— Material provided —
================

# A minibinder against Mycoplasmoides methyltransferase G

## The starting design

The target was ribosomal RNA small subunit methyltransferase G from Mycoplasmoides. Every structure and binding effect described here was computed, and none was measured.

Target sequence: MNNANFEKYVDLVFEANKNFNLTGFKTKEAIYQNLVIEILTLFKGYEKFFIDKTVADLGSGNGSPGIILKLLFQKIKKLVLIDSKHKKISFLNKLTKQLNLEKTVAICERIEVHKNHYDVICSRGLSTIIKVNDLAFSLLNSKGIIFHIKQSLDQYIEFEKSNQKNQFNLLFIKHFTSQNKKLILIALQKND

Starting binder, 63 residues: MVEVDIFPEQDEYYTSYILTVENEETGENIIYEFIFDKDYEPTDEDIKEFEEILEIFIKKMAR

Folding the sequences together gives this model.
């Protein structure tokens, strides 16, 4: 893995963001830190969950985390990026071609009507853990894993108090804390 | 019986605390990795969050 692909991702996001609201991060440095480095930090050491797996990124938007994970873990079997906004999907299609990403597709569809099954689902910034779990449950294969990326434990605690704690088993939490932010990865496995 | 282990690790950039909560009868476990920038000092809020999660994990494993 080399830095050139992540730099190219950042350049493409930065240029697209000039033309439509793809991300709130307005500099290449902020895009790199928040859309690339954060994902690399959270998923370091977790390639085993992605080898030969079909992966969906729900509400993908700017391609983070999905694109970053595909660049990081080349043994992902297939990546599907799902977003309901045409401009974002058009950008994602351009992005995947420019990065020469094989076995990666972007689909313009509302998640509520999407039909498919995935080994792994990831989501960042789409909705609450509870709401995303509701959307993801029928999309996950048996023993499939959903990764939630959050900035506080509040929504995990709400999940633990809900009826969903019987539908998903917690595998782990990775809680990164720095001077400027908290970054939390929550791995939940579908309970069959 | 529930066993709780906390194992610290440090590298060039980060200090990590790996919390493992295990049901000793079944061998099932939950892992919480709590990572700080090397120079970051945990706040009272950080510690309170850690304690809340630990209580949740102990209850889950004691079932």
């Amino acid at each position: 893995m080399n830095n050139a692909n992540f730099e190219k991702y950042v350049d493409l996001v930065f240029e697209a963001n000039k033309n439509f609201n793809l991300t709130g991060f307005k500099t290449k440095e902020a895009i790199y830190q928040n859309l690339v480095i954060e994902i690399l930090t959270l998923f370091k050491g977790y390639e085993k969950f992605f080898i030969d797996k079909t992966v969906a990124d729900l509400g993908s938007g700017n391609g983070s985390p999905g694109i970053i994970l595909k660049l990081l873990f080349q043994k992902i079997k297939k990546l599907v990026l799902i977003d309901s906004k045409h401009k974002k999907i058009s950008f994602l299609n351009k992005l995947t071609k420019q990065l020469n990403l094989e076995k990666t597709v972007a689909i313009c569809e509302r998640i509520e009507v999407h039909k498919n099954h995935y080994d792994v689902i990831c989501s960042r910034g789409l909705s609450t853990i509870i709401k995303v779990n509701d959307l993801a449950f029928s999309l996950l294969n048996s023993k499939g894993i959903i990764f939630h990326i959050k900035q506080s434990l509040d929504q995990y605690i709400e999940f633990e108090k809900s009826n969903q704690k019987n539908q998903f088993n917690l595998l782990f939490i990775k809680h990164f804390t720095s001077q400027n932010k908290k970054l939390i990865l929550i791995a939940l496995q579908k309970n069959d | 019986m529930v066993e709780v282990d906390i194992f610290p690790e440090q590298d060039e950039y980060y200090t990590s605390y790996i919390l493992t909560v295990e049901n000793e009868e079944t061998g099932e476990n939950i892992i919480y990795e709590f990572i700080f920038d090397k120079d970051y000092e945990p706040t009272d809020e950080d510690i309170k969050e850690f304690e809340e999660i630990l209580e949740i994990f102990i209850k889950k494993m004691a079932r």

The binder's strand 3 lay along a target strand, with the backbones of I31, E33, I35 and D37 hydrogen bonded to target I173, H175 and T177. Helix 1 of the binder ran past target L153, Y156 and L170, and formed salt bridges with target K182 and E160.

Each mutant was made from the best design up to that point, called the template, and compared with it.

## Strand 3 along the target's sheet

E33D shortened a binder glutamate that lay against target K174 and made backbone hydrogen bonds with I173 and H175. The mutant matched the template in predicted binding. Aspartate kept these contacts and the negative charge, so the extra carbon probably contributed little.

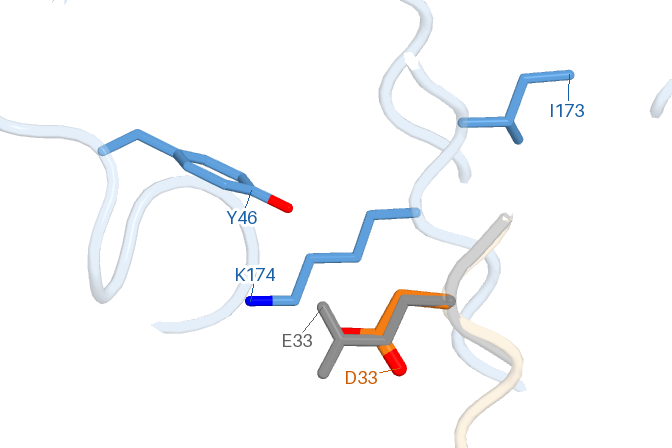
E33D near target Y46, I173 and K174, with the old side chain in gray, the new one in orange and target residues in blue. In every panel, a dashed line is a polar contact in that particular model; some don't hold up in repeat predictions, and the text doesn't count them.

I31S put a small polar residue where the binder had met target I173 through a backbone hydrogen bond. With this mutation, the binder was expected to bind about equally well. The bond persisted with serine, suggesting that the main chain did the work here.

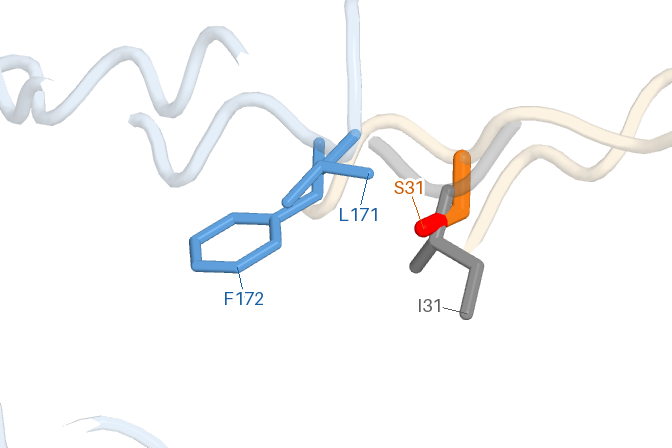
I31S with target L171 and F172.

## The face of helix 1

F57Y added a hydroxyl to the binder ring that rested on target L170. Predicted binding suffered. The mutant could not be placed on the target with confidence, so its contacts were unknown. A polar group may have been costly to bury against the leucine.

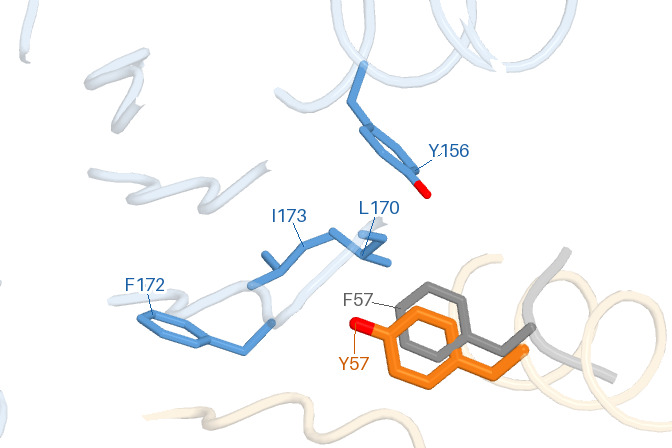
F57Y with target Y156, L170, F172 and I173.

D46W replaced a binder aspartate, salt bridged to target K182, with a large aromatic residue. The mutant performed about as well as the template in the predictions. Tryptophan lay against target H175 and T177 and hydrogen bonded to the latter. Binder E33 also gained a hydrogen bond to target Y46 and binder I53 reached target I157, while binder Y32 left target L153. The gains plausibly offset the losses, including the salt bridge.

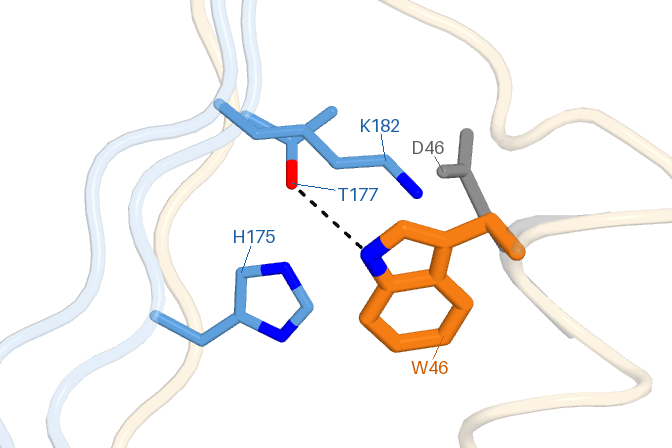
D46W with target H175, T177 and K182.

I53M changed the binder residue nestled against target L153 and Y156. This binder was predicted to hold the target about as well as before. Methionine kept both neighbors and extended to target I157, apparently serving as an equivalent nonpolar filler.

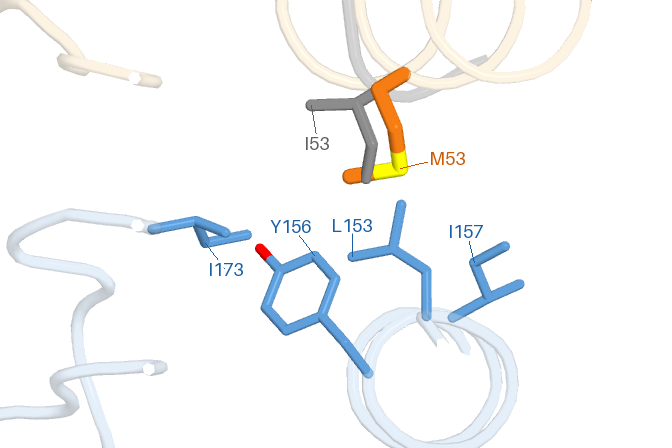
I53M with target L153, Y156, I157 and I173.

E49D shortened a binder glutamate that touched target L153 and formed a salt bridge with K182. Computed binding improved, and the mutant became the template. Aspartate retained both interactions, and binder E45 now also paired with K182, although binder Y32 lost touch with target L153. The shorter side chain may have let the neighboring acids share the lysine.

================

— Your task —
Give again, exactly as written, every line from the first one above through the line that has "Folding the sequences" in it.

— Reply to the exercise —
# A minibinder against Mycoplasmoides methyltransferase G

## The starting design

The target was ribosomal RNA small subunit methyltransferase G from Mycoplasmoides. Every structure and binding effect described here was computed, and none was measured.

Target sequence: MNNANFEKYVDLVFEANKNFNLTGFKTKEAIYQNLVIEILTLFKGYEKFFIDKTVADLGSGNGSPGIILKLLFQKIKKLVLIDSKHKKISFLNKLTKQLNLEKTVAICERIEVHKNHYDVICSRGLSTIIKVNDLAFSLLNSKGIIFHIKQSLDQYIEFEKSNQKNQFNLLFIKHFTSQNKKLILIALQKND

Starting binder, 63 residues: MVEVDIFPEQDEYYTSYILTVENEETGENIIYEFIFDKDYEPTDEDIKEFEEILEIFIKKMAR

Folding the sequences together gives this model.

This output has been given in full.